Он провел рукою по побледневшему лбу и закрыл глаза. Его натура никогда не знала удержу ни в гневе, ни в любви. Он говорил с жаром, как человек, уже не владеющий собою и не желающий думать о сдержанности ни в речах, ни в чувствах. Но говорил он искренне, от чистого сердца. Было видно, что скопившиеся в его груди страдание, восторг, страсть и преклонение вырвались наконец на волю неудержимым потоком слов. Лигии его речи показались кощунственными, но сердце у нее так отчаянно билось, точно хотело разорвать стеснявшую грудь тунику. Она не могла совладать с жалостью к Виницию и к его страданиям. Ее волновало почтение, с каким он к ней обращался. Она чувствовала, что ее безгранично любят, обожествляют, что этот могучий, опасный человек теперь принадлежит ей душою и телом, как раб, и сознание его покорности и своей власти над ним наполняло ее счастьем. В памяти мгновенно возникало прошлое. Он снова был для нее тем великолепным и прекрасным, как языческий бог, Виницием, который в доме Авла говорил ей о любви, как бы пробуждая от сна ее тогда еще полудетское сердце; был тем, чьи поцелуи она еще чувствовала на своих губах и из чьих объятий вырвал ее на Палатине Урс, словно из огня унес. Но теперь, глядя на мужественное лицо, исполненное восторга и страдания, на бледный его лоб и умоляющие глаза, на этого раненого, сраженного любовью, пылкого, преклоняющегося перед нею и покорного ей юношу, она увидела его таким, каким хотела бы видеть тогда, прежде, и какого могла бы тогда полюбить всею душой, — и он был ей дороже, чем когда-либо.

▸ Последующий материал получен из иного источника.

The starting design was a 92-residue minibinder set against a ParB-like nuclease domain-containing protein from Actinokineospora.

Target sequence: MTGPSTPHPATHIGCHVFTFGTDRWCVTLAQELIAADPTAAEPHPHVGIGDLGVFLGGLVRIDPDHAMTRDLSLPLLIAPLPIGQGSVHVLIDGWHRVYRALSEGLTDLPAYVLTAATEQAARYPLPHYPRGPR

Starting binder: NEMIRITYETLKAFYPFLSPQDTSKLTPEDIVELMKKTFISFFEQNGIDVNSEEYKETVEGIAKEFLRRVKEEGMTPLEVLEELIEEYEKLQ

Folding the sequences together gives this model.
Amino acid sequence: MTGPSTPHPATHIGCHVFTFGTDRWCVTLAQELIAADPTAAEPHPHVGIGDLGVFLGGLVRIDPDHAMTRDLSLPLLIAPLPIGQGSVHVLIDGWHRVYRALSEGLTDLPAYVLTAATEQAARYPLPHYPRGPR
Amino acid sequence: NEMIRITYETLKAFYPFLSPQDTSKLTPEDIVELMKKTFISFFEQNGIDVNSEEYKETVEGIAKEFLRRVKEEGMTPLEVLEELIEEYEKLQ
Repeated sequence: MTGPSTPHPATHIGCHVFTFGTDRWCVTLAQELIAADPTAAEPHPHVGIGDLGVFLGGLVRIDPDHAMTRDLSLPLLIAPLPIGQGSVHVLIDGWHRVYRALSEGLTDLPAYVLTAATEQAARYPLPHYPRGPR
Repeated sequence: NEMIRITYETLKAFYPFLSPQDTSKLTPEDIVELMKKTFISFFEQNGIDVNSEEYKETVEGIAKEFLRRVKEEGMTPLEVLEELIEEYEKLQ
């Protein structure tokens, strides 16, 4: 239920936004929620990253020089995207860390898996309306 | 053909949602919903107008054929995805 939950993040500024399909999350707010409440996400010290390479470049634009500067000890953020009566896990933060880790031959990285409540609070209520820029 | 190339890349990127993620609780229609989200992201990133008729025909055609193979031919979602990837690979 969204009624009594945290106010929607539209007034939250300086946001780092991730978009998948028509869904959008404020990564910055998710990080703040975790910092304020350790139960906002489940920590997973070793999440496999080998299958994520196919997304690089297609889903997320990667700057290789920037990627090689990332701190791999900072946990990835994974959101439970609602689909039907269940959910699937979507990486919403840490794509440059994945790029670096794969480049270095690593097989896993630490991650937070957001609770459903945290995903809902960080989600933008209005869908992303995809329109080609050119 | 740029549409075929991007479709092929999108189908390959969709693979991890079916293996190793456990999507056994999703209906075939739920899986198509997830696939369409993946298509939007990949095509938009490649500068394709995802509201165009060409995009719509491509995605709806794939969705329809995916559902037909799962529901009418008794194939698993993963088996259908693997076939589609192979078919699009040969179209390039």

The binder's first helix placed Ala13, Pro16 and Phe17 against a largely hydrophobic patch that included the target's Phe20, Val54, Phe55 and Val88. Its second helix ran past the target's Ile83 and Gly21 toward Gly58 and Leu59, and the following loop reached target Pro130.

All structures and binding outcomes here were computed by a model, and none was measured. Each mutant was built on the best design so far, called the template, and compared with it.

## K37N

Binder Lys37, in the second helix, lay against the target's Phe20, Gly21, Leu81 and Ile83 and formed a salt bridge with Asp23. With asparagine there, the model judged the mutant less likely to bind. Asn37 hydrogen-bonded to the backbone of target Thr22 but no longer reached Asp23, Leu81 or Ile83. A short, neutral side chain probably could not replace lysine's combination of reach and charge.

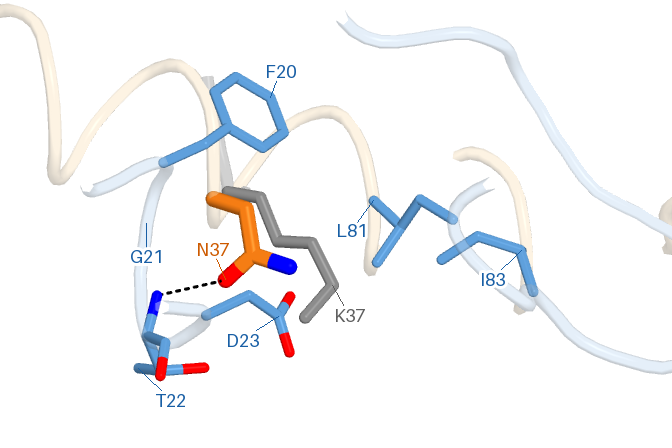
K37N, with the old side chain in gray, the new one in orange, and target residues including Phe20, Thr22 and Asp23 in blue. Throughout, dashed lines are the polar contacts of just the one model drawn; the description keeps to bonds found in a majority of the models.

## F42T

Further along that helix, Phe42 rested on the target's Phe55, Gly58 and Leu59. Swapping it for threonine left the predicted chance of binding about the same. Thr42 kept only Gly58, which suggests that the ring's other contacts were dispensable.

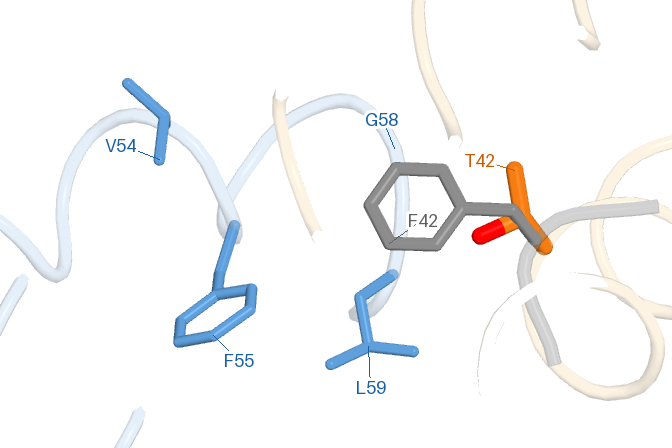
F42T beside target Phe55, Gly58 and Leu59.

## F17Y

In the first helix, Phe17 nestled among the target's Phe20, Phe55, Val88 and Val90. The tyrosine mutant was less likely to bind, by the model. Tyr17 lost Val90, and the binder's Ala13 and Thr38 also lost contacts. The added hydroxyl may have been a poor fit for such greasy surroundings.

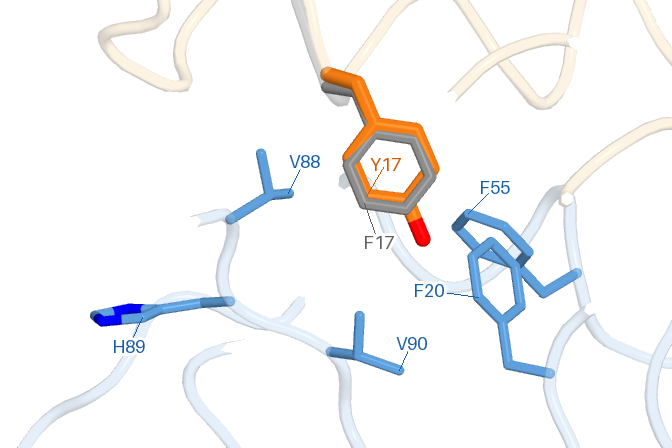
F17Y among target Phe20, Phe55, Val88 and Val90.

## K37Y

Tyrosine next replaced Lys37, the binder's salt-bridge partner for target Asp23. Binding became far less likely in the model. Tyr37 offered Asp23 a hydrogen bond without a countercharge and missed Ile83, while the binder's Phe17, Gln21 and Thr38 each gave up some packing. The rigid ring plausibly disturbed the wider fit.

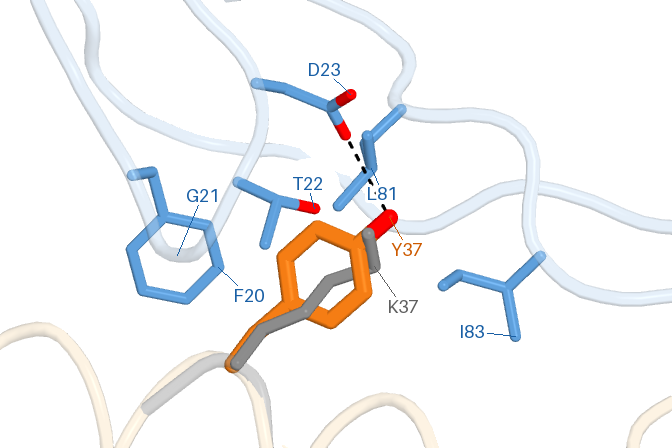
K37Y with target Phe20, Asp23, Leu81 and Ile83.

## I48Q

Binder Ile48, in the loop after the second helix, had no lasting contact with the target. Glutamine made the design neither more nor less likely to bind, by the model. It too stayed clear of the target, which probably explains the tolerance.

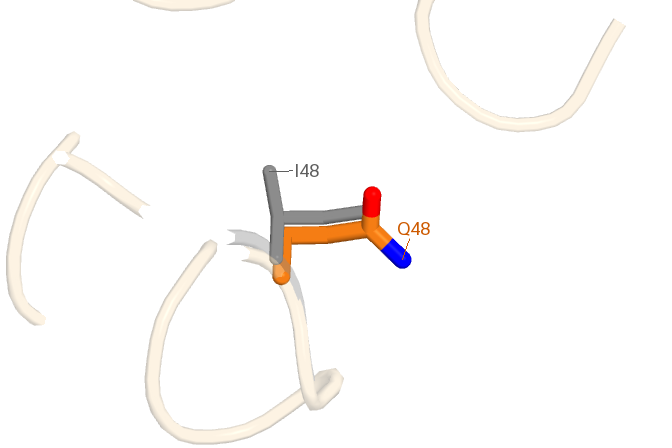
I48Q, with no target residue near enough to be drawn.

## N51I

Внезапно она поняла, что может прийти минута, когда его любовь, как вихрь, захватит ее и унесет, и тут она испытала то же чувство, какое было у него: будто она стоит на краю пропасти. И для этого покинула она дом Авла? Для этого спасалась бегством? Для этого так долго пряталась в бедных кварталах города? И кто он, этот Виниций? Августиан, солдат и придворный Нерона! Ведь он был участником разврата и безумств императора, что было видно по тому пиру, которого Лигия не могла забыть; ведь он вместе с прочими ходил в храмы и приносил жертвы нечистым божествам, в которых, может, и не верил, но отдавал им установленную обычаем дань. Ведь он преследовал ее, чтобы сделать своею рабой и любовницей, увести в страшный мир роскоши, наслаждения, злодейств и бесчинств, вопиющих о гневе и мести господних. Правда, ей казалось, он изменился, но вот давеча он сам сказал, что, если она будет думать о Христе больше, чем о нем, то он готов Христа возненавидеть. Одна мысль о какой-либо иной любви, чем любовь к Христу, думала Лигия, — это уже грех против него и против его учения, а когда она заметила, что где-то в глубине ее души могут пробудиться другие чувства и желания, ей стало тревожно за свое будущее и свое сердце.